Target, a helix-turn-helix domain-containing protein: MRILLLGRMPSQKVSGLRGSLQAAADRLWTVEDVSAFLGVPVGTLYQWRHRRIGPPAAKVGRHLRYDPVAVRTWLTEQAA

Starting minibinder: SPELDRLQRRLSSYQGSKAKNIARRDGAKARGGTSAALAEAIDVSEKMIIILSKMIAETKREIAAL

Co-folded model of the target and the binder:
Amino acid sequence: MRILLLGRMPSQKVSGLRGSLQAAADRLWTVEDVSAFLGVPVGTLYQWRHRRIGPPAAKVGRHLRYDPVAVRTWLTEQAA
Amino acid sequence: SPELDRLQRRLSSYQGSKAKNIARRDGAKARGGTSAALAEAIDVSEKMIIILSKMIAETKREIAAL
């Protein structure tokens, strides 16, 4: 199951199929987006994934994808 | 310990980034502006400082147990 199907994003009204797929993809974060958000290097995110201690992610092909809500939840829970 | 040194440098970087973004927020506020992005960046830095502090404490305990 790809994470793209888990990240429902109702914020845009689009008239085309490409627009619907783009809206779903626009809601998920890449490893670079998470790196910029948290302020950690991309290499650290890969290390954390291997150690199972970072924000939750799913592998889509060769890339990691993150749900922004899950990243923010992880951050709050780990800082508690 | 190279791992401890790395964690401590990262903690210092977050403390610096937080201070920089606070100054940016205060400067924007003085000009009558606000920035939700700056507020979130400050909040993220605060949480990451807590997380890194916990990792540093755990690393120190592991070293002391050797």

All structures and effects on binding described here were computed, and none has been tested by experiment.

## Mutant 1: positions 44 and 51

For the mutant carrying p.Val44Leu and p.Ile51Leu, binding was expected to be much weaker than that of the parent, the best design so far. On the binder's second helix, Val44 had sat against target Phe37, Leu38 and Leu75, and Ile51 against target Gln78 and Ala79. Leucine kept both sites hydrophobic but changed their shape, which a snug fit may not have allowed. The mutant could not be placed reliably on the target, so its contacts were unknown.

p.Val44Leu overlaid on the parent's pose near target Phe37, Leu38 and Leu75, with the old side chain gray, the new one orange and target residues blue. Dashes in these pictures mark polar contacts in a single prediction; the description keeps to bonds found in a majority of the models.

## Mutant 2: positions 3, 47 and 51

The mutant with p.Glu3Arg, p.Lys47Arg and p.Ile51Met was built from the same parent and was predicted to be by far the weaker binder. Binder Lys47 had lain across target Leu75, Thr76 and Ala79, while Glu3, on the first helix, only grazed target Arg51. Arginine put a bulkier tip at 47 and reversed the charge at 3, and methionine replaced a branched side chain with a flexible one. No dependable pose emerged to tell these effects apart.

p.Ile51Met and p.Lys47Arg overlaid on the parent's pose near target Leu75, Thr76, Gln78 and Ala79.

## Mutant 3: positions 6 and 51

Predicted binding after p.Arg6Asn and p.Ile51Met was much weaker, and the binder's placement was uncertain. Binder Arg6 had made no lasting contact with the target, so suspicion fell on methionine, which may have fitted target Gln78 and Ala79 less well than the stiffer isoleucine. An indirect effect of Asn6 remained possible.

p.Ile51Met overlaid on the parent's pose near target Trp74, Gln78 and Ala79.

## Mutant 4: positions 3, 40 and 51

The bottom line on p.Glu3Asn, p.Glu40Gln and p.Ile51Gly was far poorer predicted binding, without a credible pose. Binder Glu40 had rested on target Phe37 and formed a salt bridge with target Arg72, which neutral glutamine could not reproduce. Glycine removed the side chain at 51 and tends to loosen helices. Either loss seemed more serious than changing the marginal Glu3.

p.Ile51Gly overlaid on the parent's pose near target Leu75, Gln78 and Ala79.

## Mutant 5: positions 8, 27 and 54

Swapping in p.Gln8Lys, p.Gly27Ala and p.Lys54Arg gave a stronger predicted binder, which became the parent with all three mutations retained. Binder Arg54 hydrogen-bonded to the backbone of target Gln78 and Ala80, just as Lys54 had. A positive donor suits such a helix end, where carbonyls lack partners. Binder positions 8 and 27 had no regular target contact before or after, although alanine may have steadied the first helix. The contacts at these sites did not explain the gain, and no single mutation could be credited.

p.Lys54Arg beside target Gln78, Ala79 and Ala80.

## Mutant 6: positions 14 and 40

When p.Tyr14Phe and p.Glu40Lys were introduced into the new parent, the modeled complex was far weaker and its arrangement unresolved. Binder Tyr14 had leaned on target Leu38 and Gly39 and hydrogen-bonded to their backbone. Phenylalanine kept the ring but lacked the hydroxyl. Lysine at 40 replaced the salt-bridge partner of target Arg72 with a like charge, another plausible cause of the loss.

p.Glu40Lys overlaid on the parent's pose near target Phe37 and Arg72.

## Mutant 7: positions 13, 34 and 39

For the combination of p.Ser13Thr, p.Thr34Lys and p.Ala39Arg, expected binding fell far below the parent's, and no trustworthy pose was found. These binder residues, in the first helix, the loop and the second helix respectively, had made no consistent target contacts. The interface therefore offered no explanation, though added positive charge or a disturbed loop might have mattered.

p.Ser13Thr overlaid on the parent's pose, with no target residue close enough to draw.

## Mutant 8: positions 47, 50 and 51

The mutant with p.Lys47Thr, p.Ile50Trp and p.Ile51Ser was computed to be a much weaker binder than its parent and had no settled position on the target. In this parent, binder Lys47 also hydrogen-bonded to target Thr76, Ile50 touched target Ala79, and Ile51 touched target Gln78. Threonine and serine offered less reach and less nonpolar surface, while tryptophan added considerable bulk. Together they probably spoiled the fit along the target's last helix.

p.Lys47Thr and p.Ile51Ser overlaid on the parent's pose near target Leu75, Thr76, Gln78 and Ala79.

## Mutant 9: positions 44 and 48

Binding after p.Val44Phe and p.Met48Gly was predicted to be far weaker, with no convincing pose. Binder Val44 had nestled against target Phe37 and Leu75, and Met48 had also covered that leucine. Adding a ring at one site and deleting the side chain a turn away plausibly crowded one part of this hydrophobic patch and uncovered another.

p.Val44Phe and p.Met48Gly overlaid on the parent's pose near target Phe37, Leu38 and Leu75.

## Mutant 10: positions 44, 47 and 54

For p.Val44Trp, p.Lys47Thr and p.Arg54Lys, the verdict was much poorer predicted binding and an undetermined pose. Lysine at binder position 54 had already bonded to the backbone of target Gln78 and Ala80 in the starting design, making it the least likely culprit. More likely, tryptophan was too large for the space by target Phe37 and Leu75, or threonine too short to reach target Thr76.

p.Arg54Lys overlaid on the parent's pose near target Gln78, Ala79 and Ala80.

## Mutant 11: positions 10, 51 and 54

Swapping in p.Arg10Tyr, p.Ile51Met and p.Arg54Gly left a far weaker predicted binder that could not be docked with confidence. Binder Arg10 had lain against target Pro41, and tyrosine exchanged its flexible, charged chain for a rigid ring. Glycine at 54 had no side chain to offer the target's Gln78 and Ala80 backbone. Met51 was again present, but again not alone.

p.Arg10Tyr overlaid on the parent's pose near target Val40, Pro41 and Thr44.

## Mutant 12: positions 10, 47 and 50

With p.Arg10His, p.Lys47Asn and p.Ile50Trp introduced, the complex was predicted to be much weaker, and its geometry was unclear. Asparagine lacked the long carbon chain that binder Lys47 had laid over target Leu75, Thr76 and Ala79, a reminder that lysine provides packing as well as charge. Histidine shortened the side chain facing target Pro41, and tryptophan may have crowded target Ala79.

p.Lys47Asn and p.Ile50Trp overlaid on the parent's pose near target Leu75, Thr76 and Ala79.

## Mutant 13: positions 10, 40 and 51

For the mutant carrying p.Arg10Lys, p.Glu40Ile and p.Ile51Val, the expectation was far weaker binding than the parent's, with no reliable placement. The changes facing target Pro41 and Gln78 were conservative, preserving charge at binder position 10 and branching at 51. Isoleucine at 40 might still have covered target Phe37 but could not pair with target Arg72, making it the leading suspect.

★ ★ ★

Among the lines above, find those with the string "lacked" and copy them.

* _ANSWER FOR THE TASK_:
When p.Tyr14Phe and p.Glu40Lys were introduced into the new parent, the modeled complex was far weaker and its arrangement unresolved. Binder Tyr14 had leaned on target Leu38 and Gly39 and hydrogen-bonded to their backbone. Phenylalanine kept the ring but lacked the hydroxyl. Lysine at 40 replaced the salt-bridge partner of target Arg72 with a like charge, another plausible cause of the loss.
With p.Arg10His, p.Lys47Asn and p.Ile50Trp introduced, the complex was predicted to be much weaker, and its geometry was unclear. Asparagine lacked the long carbon chain that binder Lys47 had laid over target Leu75, Thr76 and Ala79, a reminder that lysine provides packing as well as charge. Histidine shortened the side chain facing target Pro41, and tryptophan may have crowded target Ala79.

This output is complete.